### Records from a collection
━━━━━━━━━━
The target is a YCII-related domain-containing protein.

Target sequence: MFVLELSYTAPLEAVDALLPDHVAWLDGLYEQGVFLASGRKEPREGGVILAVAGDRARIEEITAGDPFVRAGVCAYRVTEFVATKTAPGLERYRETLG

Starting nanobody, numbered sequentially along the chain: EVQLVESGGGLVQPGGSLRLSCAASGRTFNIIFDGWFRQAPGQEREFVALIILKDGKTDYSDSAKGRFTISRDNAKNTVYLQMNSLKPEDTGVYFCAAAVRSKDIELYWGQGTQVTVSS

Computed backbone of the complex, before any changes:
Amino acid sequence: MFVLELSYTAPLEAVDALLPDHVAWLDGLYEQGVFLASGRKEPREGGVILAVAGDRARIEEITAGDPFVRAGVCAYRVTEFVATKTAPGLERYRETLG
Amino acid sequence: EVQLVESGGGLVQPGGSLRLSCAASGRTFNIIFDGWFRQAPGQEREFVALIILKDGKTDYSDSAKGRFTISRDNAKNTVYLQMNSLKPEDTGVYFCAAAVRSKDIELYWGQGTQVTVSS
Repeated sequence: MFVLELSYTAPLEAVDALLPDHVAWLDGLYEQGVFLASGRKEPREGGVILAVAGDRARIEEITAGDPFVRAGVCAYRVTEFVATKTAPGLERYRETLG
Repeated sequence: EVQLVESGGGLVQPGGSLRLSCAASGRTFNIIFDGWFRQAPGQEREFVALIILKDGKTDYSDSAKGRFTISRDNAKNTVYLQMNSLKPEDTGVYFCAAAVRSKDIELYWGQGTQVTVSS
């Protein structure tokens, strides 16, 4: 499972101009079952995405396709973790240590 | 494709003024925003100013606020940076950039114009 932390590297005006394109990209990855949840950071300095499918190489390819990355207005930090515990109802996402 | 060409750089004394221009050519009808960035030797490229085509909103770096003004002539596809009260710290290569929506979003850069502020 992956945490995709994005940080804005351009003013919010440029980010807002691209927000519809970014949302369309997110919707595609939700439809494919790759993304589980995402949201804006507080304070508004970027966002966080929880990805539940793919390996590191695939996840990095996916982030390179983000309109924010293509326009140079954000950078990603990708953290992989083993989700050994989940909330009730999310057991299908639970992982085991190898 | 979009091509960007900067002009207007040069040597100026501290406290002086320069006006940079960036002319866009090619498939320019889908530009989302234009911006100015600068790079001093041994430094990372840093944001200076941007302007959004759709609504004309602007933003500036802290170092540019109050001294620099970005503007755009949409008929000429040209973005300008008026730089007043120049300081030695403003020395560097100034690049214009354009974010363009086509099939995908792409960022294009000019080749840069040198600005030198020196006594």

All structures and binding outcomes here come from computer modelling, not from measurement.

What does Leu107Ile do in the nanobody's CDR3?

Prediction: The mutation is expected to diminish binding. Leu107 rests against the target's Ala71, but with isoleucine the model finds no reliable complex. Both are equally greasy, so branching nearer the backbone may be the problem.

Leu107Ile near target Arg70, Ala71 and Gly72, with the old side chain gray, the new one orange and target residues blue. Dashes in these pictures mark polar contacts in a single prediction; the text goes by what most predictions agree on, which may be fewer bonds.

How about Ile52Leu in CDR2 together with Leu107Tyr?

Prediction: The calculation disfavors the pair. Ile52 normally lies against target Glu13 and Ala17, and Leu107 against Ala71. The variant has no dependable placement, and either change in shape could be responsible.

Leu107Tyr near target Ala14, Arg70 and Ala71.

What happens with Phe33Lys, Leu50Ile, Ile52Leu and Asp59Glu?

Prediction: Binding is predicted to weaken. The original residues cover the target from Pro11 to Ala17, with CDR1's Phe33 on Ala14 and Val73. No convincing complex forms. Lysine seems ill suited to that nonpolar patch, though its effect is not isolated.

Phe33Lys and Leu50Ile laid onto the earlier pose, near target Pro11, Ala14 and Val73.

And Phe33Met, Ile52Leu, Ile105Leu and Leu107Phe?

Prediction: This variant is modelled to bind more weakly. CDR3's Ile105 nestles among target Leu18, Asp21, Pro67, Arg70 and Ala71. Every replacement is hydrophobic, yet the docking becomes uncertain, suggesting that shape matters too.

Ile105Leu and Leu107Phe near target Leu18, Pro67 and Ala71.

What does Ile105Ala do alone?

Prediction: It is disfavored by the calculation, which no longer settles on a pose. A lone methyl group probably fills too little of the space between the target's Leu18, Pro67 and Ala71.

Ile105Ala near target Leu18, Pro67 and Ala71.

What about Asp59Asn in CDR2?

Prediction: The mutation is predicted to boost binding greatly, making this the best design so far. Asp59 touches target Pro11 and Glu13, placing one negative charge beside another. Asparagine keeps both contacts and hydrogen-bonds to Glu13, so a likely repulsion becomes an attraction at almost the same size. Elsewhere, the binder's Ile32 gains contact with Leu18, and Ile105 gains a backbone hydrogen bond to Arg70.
━━━━━━━━━━
### TASK TO COMPLETE
Restate the entries above word for word.

### WORKED SOLUTION
The target is a YCII-related domain-containing protein.

Target sequence: MFVLELSYTAPLEAVDALLPDHVAWLDGLYEQGVFLASGRKEPREGGVILAVAGDRARIEEITAGDPFVRAGVCAYRVTEFVATKTAPGLERYRETLG

Starting nanobody, numbered sequentially along the chain: EVQLVESGGGLVQPGGSLRLSCAASGRTFNIIFDGWFRQAPGQEREFVALIILKDGKTDYSDSAKGRFTISRDNAKNTVYLQMNSLKPEDTGVYFCAAAVRSKDIELYWGQGTQVTVSS

Computed backbone of the complex, before any changes:
Amino acid sequence: MFVLELSYTAPLEAVDALLPDHVAWLDGLYEQGVFLASGRKEPREGGVILAVAGDRARIEEITAGDPFVRAGVCAYRVTEFVATKTAPGLERYRETLG
Amino acid sequence: EVQLVESGGGLVQPGGSLRLSCAASGRTFNIIFDGWFRQAPGQEREFVALIILKDGKTDYSDSAKGRFTISRDNAKNTVYLQMNSLKPEDTGVYFCAAAVRSKDIELYWGQGTQVTVSS
Repeated sequence: MFVLELSYTAPLEAVDALLPDHVAWLDGLYEQGVFLASGRKEPREGGVILAVAGDRARIEEITAGDPFVRAGVCAYRVTEFVATKTAPGLERYRETLG
Repeated sequence: EVQLVESGGGLVQPGGSLRLSCAASGRTFNIIFDGWFRQAPGQEREFVALIILKDGKTDYSDSAKGRFTISRDNAKNTVYLQMNSLKPEDTGVYFCAAAVRSKDIELYWGQGTQVTVSS
């Protein structure tokens, strides 16, 4: 499972101009079952995405396709973790240590 | 494709003024925003100013606020940076950039114009 932390590297005006394109990209990855949840950071300095499918190489390819990355207005930090515990109802996402 | 060409750089004394221009050519009808960035030797490229085509909103770096003004002539596809009260710290290569929506979003850069502020 992956945490995709994005940080804005351009003013919010440029980010807002691209927000519809970014949302369309997110919707595609939700439809494919790759993304589980995402949201804006507080304070508004970027966002966080929880990805539940793919390996590191695939996840990095996916982030390179983000309109924010293509326009140079954000950078990603990708953290992989083993989700050994989940909330009730999310057991299908639970992982085991190898 | 979009091509960007900067002009207007040069040597100026501290406290002086320069006006940079960036002319866009090619498939320019889908530009989302234009911006100015600068790079001093041994430094990372840093944001200076941007302007959004759709609504004309602007933003500036802290170092540019109050001294620099970005503007755009949409008929000429040209973005300008008026730089007043120049300081030695403003020395560097100034690049214009354009974010363009086509099939995908792409960022294009000019080749840069040198600005030198020196006594």

All structures and binding outcomes here come from computer modelling, not from measurement.

What does Leu107Ile do in the nanobody's CDR3?

Prediction: The mutation is expected to diminish binding. Leu107 rests against the target's Ala71, but with isoleucine the model finds no reliable complex. Both are equally greasy, so branching nearer the backbone may be the problem.

Leu107Ile near target Arg70, Ala71 and Gly72, with the old side chain gray, the new one orange and target residues blue. Dashes in these pictures mark polar contacts in a single prediction; the text goes by what most predictions agree on, which may be fewer bonds.

How about Ile52Leu in CDR2 together with Leu107Tyr?

Prediction: The calculation disfavors the pair. Ile52 normally lies against target Glu13 and Ala17, and Leu107 against Ala71. The variant has no dependable placement, and either change in shape could be responsible.

Leu107Tyr near target Ala14, Arg70 and Ala71.

What happens with Phe33Lys, Leu50Ile, Ile52Leu and Asp59Glu?

Prediction: Binding is predicted to weaken. The original residues cover the target from Pro11 to Ala17, with CDR1's Phe33 on Ala14 and Val73. No convincing complex forms. Lysine seems ill suited to that nonpolar patch, though its effect is not isolated.

Phe33Lys and Leu50Ile laid onto the earlier pose, near target Pro11, Ala14 and Val73.

And Phe33Met, Ile52Leu, Ile105Leu and Leu107Phe?

Prediction: This variant is modelled to bind more weakly. CDR3's Ile105 nestles among target Leu18, Asp21, Pro67, Arg70 and Ala71. Every replacement is hydrophobic, yet the docking becomes uncertain, suggesting that shape matters too.

Ile105Leu and Leu107Phe near target Leu18, Pro67 and Ala71.

What does Ile105Ala do alone?

Prediction: It is disfavored by the calculation, which no longer settles on a pose. A lone methyl group probably fills too little of the space between the target's Leu18, Pro67 and Ala71.

Ile105Ala near target Leu18, Pro67 and Ala71.

What about Asp59Asn in CDR2?

Prediction: The mutation is predicted to boost binding greatly, making this the best design so far. Asp59 touches target Pro11 and Glu13, placing one negative charge beside another. Asparagine keeps both contacts and hydrogen-bonds to Glu13, so a likely repulsion becomes an attraction at almost the same size. Elsewhere, the binder's Ile32 gains contact with Leu18, and Ile105 gains a backbone hydrogen bond to Arg70.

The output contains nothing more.